[Opening Data to examine section]

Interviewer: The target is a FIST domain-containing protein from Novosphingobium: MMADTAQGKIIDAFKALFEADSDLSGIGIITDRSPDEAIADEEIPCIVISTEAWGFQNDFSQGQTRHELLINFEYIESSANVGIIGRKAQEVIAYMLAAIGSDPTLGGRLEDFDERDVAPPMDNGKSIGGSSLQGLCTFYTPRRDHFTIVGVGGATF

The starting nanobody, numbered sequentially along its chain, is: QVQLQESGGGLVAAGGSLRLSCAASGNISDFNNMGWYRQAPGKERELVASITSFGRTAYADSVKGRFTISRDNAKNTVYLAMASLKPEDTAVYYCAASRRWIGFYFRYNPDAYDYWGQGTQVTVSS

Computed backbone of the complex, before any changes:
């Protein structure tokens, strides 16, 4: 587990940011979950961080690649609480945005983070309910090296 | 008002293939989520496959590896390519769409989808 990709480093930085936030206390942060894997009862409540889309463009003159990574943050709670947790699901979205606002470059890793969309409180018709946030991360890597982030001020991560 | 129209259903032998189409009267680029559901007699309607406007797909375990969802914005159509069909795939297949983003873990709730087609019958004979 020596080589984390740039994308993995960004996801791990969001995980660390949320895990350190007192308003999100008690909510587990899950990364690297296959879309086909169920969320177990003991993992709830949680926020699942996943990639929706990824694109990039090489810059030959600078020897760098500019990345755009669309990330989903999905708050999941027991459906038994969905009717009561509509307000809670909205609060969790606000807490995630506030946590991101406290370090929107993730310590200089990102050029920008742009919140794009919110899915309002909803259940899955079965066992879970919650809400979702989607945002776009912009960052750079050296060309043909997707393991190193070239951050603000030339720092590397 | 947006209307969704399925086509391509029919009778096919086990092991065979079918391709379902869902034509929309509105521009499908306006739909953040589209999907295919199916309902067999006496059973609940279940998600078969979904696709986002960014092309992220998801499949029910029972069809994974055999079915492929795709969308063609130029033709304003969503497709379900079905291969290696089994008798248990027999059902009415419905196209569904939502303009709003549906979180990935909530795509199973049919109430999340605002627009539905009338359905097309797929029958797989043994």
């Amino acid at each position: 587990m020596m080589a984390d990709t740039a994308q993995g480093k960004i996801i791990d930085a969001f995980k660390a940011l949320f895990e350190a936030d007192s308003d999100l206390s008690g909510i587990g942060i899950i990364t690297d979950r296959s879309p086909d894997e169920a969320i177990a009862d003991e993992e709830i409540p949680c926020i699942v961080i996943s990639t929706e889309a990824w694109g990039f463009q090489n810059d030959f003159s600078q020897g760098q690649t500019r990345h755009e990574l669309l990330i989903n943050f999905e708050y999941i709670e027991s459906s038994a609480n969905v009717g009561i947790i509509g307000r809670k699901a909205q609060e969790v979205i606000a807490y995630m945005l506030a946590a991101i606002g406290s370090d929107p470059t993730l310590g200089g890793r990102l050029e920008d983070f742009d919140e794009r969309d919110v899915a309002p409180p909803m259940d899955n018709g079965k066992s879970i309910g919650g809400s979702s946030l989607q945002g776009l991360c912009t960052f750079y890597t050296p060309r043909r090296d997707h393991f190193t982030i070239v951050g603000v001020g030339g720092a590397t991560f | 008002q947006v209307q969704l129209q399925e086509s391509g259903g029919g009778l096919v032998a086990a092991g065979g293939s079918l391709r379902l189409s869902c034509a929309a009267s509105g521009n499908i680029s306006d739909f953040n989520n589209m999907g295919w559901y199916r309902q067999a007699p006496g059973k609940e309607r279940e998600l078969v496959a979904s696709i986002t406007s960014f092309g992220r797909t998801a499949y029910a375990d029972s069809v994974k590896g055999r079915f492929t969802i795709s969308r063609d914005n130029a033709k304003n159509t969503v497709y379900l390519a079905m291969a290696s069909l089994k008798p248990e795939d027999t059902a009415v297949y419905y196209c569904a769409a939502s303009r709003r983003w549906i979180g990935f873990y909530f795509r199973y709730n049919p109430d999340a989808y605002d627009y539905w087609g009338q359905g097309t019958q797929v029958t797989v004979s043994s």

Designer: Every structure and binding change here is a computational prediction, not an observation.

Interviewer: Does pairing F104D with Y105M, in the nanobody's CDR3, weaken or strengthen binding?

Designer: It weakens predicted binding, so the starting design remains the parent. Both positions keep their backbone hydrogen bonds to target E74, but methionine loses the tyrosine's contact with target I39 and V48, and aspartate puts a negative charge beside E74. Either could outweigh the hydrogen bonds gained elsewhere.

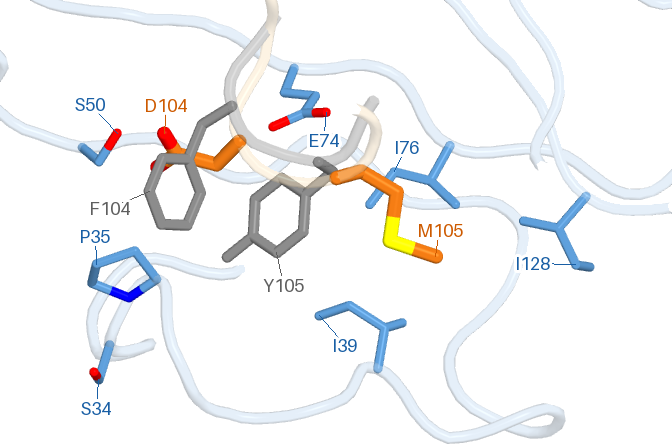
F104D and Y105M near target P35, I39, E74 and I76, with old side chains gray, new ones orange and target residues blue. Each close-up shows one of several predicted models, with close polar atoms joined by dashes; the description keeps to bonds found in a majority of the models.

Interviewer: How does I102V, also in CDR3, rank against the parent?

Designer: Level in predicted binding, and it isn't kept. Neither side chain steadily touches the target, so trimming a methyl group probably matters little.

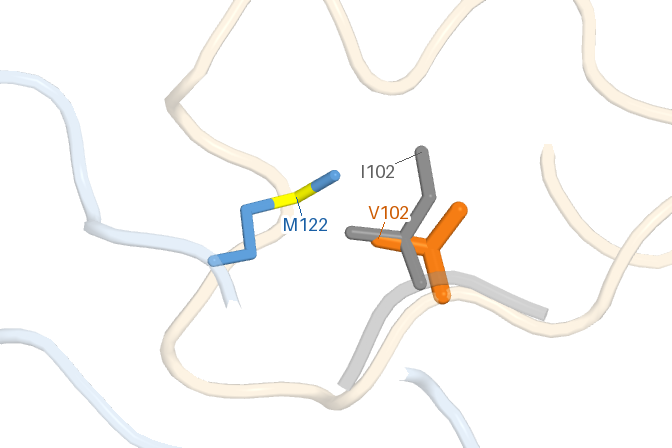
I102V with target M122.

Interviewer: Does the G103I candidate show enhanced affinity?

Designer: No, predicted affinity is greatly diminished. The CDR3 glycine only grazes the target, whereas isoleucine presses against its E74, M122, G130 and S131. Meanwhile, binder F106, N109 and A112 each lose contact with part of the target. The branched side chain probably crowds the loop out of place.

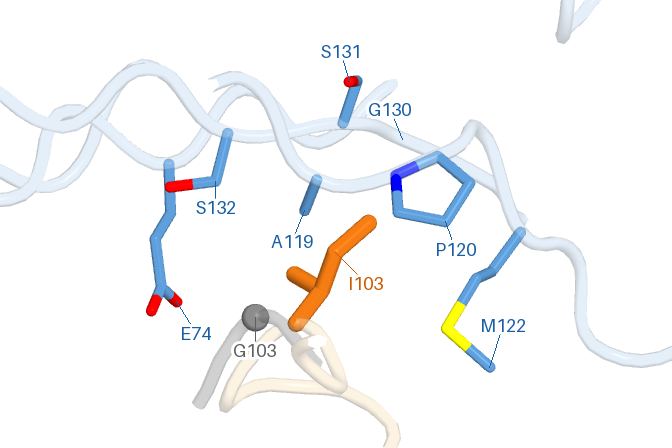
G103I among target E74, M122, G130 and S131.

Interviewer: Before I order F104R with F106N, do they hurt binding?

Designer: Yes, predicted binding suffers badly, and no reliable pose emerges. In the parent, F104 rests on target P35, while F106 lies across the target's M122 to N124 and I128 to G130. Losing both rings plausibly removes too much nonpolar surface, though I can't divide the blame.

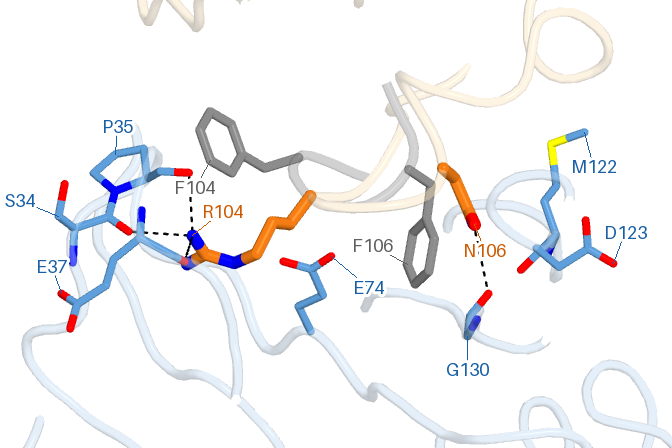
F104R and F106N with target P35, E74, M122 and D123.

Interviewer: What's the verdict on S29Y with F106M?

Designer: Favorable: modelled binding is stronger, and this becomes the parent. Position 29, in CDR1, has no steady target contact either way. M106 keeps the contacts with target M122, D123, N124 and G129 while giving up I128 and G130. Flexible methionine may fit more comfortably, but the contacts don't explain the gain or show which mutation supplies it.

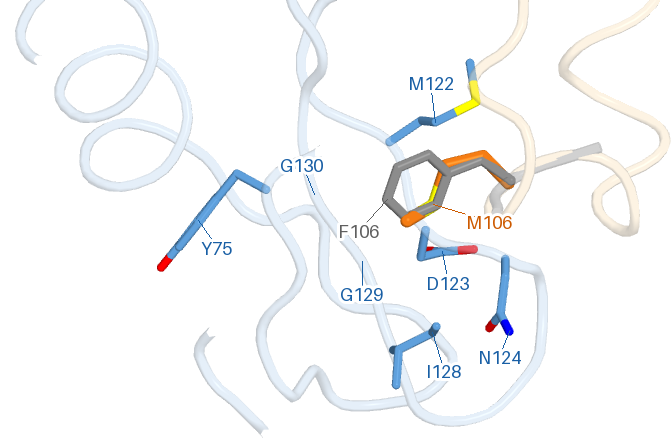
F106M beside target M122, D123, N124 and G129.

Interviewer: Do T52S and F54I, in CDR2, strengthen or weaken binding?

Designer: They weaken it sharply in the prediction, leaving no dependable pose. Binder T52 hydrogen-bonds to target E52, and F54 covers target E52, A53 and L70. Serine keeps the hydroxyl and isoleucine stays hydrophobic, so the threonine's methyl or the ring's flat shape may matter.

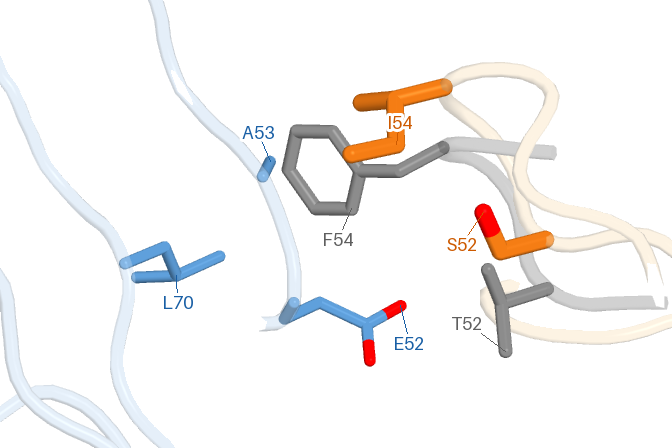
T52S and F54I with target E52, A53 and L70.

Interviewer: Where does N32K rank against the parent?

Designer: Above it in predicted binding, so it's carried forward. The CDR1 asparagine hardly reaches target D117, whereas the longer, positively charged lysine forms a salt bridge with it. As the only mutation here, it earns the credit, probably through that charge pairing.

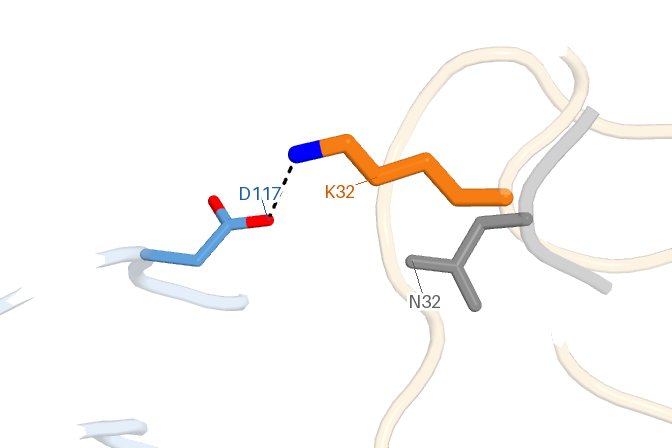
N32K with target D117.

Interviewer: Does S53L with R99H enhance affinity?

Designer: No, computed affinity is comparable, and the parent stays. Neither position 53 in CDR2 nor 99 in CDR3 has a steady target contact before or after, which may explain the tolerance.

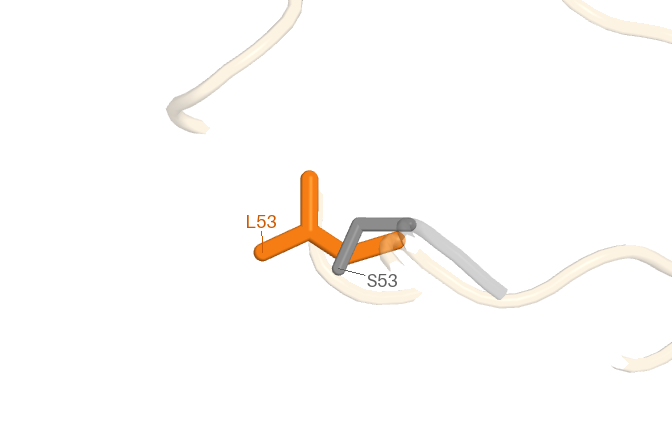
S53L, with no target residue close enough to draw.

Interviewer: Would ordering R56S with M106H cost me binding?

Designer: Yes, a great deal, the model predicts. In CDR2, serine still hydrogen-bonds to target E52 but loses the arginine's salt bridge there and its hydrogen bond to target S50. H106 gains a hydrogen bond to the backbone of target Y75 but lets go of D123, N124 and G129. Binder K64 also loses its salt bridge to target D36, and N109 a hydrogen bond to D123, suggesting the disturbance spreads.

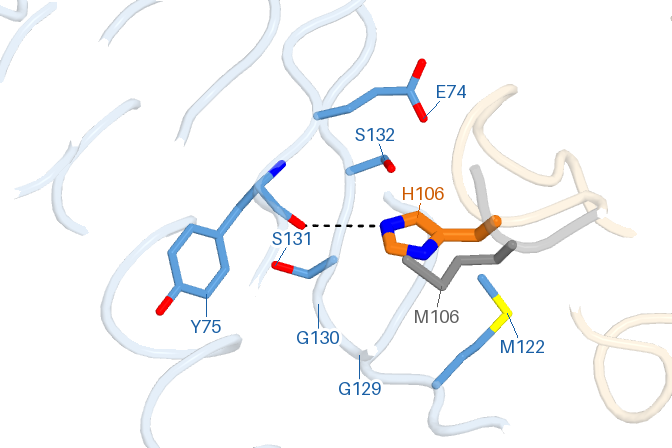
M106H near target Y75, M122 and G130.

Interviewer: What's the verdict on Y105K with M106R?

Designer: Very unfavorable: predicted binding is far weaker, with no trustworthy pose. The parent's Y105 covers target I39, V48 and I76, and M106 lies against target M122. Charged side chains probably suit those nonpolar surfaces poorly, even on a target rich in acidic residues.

[Closing Data to examine section]

- What the task requires
Beginning at the line above with "Interviewer: Does S53L" and finishing at the line with "Designer: No, computed", return each line exactly and return nothing else.

- Your solution
Interviewer: Does S53L with R99H enhance affinity?

Designer: No, computed affinity is comparable, and the parent stays. Neither position 53 in CDR2 nor 99 in CDR3 has a steady target contact before or after, which may explain the tolerance.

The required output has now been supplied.